西門澤心底一陣作嘔,但臉上還是明顯的堆起笑:
“琳達總監怎麼有空過來視察?!”
琳達也不客氣,朝他挑了挑英氣的眉峰,直接坐在辦公桌對麵的椅子上,還不忘霸氣的翹起二郎腿:
“震宇到底去哪個醫院休養?為什麼我查不到他的信息?傅雲深的醫院也沒有。
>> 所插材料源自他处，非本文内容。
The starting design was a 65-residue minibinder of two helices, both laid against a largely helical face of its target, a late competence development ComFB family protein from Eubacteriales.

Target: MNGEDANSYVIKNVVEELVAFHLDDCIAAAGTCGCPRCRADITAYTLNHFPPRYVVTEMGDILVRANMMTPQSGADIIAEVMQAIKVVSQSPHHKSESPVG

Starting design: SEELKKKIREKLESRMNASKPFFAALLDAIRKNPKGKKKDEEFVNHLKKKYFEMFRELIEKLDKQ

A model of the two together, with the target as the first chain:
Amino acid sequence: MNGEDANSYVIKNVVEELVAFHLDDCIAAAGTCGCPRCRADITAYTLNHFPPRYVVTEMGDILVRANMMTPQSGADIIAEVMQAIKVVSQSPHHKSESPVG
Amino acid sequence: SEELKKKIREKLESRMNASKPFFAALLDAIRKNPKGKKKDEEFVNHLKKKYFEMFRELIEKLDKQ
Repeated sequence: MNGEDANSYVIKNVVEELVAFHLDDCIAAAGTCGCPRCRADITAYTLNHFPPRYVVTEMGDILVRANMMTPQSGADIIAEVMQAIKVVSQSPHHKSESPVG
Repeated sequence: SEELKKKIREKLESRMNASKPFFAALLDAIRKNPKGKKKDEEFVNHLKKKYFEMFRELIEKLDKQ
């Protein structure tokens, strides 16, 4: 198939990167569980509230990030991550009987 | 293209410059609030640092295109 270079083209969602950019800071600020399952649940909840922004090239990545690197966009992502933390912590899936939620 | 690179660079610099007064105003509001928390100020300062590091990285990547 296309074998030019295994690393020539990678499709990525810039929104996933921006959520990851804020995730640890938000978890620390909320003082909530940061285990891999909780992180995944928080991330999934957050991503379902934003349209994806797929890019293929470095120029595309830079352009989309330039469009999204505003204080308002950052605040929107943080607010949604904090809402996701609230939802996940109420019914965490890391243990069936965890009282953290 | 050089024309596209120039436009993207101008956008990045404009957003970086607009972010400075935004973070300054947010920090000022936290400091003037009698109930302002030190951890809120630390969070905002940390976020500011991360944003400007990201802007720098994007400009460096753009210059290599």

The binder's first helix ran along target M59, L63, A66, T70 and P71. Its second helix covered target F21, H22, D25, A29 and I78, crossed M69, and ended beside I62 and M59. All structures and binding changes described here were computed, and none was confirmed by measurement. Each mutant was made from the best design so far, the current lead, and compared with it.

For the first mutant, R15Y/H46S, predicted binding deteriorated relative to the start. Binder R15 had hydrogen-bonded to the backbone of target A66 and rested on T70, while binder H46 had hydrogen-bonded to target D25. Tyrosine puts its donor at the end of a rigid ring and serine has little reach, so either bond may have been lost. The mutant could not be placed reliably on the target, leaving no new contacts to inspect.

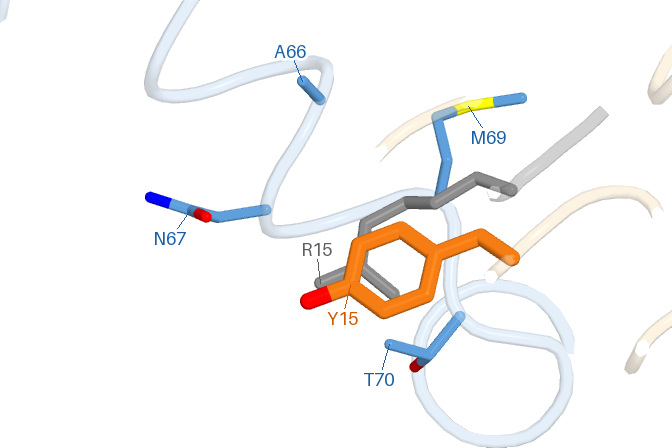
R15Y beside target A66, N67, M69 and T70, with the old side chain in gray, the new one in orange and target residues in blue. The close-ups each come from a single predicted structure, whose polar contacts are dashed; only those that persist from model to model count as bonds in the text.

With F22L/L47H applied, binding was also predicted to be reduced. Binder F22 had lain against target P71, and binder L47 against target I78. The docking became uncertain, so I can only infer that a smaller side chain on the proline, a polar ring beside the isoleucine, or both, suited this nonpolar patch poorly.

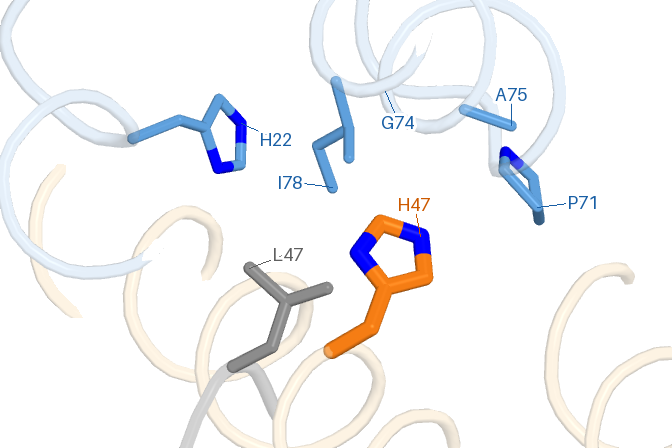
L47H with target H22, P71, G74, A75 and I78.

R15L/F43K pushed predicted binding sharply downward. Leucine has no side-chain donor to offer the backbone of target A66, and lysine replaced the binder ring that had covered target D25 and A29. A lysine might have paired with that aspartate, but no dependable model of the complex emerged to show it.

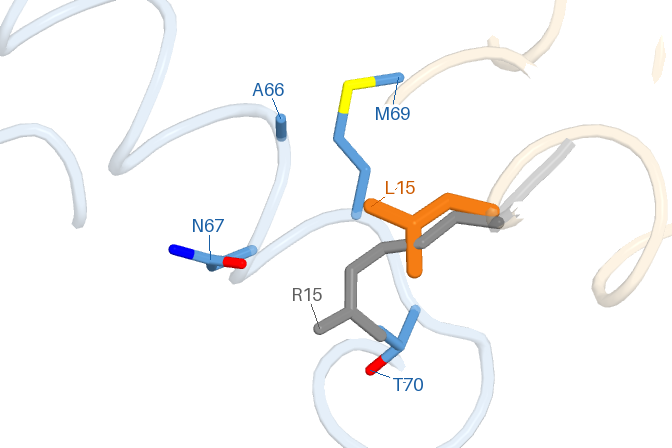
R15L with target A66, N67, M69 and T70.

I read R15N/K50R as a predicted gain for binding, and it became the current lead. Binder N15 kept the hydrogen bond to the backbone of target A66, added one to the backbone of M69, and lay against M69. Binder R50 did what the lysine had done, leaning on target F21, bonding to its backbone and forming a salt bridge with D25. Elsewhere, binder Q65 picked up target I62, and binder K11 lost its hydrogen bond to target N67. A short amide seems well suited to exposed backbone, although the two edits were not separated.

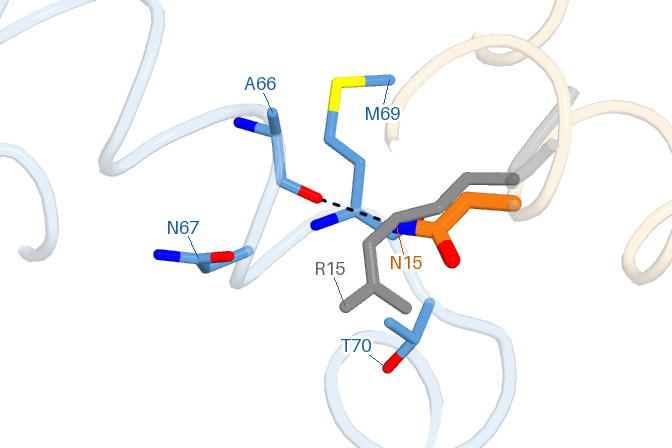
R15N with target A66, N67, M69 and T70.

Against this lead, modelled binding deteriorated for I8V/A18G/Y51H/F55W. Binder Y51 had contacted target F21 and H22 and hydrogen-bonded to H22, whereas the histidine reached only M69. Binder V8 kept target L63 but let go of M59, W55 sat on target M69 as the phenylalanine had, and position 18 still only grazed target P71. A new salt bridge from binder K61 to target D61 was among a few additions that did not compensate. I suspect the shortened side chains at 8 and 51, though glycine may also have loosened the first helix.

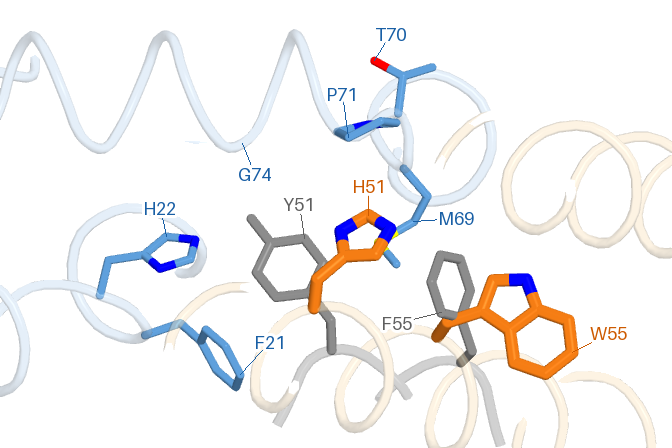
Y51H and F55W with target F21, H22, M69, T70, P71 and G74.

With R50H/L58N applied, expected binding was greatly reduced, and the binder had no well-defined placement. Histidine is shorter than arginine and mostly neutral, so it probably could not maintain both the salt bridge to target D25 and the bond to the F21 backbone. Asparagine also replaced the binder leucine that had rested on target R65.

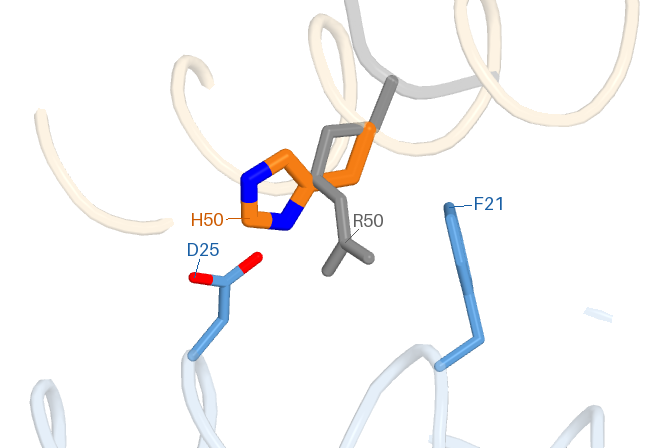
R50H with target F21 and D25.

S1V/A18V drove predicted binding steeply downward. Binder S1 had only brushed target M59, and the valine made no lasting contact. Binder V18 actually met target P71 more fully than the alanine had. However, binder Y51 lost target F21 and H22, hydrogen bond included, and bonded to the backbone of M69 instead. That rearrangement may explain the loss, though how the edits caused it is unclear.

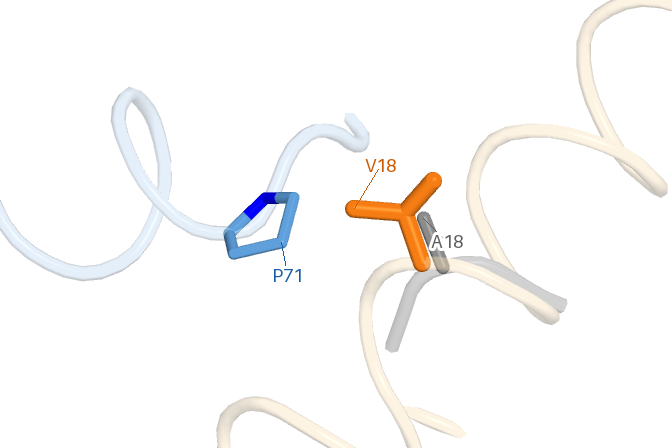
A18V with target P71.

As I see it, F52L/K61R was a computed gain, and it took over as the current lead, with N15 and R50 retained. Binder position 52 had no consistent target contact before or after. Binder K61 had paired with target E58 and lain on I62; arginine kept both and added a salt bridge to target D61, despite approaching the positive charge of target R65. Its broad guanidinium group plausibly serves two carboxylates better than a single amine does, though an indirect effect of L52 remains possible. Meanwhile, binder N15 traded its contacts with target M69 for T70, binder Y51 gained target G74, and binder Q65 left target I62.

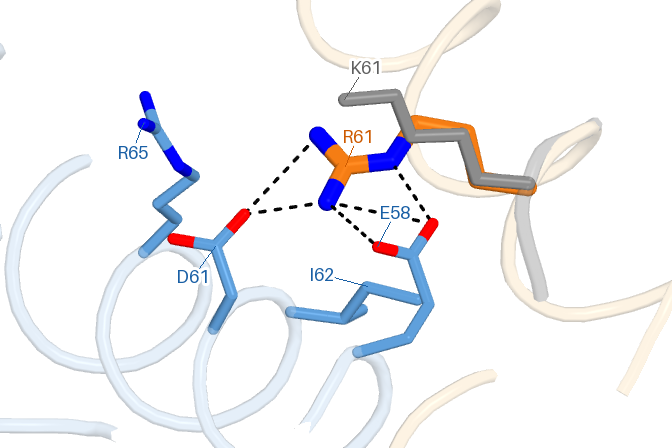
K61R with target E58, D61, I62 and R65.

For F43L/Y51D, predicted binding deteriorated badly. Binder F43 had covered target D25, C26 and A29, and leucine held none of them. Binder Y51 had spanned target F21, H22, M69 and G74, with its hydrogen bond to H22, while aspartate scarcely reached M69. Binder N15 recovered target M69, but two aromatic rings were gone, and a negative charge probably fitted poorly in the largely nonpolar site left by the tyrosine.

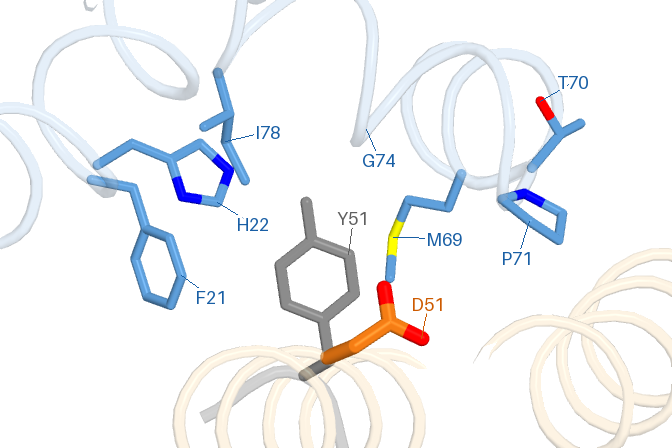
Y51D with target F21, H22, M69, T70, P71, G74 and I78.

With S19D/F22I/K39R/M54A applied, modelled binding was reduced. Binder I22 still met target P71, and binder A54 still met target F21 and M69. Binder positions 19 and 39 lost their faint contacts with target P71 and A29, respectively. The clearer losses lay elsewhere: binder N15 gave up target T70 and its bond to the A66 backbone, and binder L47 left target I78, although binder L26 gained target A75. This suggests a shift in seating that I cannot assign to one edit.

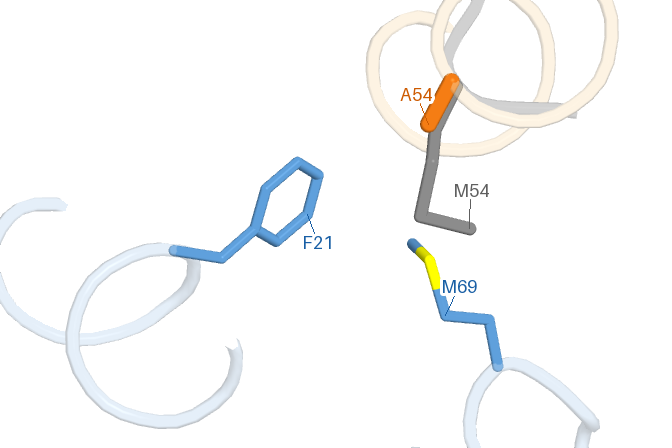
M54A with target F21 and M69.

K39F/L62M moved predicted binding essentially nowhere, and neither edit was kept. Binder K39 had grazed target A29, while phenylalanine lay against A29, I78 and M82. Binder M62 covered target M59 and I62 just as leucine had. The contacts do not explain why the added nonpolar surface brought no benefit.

”
西門聳了聳肩膀,把堆在麵前的文件推了推,無奈的撓著頭發:
“我也想知道啊,你看看,工作全都推給我,這頭發都該染了,愣是沒空去!”
琳達翻了翻眼皮,臉上神情依然嚴肅:
“別跟我打馬虎眼,我不相信你不知道,當時傅雲深跟我說震宇胃疼要去休養,我以為,兩三天就會回來,可現在都一個多星期了,還不見人影,我都想……”
話說到這裏,差點沒控製住情緒,她趕緊收了收語氣,接著正色補充:
“我也是為公司著急,再說震宇電話一直打不通到底是什麼情況?”
西門詫異地伸著脖子問:
“啊?我哥走了之後沒跟你聯係嗎?不跟我聯係是怕我跟他說工作,不跟你聯係……”
沒等他說完,琳達眼神閃躲,臉色微紅地懟:
“他當然會跟我聯係,之前——之前還給我打過電話,不過後了就聯係不上了,所以我很擔心,給傅雲深打電話也一直說養病,可到底在哪裏養病?!”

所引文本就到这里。